Bruxelles Formation couvre 70% des métiers qu’Actiris caractérise comme “critiques”. D’autant que “les places que nous proposons se remplissent de stagiaires, c’est positif”, assure Selin Salün, porte-parole de Bruxelles Formation.
La formation des enseignants et des infirmiers, parmi les fonctions les plus critiques, bénéfice d’un coup de boost. Avec la “formation professionnelle individuelle en établissement d’enseignement”, les demandeurs d’emploi suivent des études complètes tout en étant rémunéré 2 euros brut par heure de cours.

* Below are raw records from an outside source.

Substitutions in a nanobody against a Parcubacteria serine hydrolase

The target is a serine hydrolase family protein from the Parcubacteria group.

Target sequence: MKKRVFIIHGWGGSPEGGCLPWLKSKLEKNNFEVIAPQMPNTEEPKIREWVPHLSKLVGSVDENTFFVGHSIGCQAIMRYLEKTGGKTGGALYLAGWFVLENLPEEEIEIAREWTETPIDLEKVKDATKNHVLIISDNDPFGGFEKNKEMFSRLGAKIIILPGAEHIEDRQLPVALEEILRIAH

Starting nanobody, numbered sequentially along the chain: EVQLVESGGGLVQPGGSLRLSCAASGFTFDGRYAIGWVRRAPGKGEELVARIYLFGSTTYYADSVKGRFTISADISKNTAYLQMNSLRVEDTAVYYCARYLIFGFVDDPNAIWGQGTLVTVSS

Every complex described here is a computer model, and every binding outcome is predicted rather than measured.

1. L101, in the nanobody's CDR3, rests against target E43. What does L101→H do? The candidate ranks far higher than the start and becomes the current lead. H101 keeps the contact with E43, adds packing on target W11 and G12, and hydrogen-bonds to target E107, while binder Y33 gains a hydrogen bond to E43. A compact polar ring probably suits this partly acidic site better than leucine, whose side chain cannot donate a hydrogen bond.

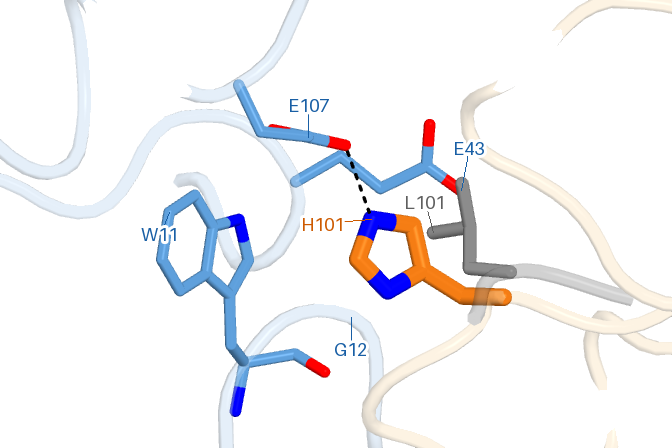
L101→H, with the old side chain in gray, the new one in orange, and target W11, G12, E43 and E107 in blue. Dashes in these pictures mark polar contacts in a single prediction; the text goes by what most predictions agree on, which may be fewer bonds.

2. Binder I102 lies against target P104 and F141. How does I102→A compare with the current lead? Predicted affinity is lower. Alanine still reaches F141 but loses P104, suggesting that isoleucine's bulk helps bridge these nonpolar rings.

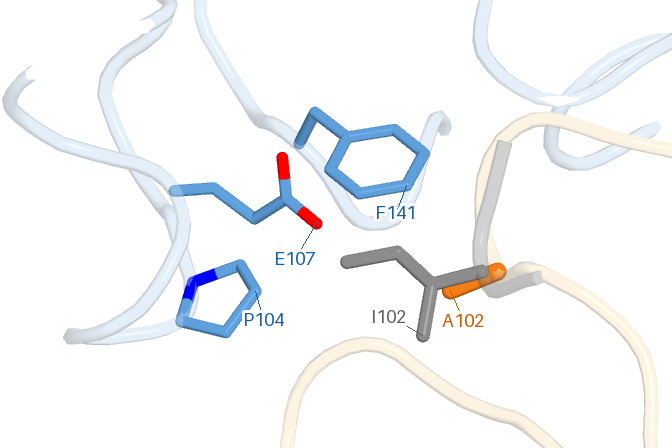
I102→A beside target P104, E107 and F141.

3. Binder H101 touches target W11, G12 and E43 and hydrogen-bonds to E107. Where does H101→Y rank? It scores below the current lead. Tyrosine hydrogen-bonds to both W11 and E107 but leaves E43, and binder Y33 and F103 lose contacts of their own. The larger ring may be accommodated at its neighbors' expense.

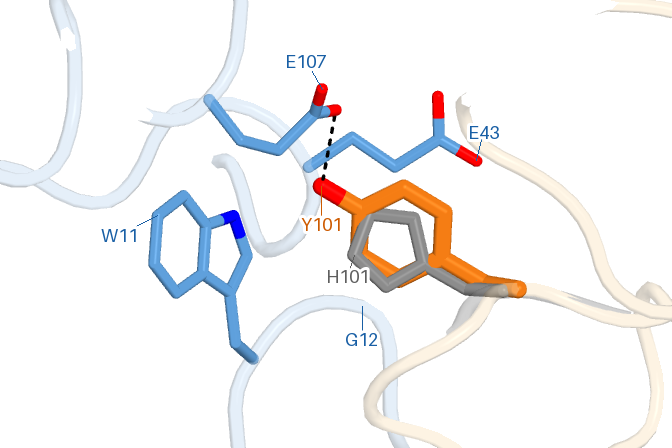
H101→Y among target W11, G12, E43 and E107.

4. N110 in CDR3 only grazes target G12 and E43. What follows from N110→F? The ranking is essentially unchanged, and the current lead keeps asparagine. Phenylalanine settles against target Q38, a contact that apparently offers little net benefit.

Les jeunes sortent du chômage le plus rapidement
Parmi les demandeurs d’emploi qui affrontent ces nouvelles dynamiques du marché, ce sont les jeunes de moins de 25 ans qui s’en sortent le mieux. Actiris recense en janvier 2022 quelque 744 jeunes chômeurs de moins que l’année précédente : “En période de croissance économique, les jeunes sont ceux qui sortent du chômage le plus rapidement en comparaison avec les autres catégories d’âge“.
Comme sur la route, les bouchons finissent par se résorber avec le temps. Valoriser l’image des métiers aux conditions pénibles et mettre l’accent sur la formation, la porte la plus efficace pour décrocher un emploi, pourraient accélérer la décantation.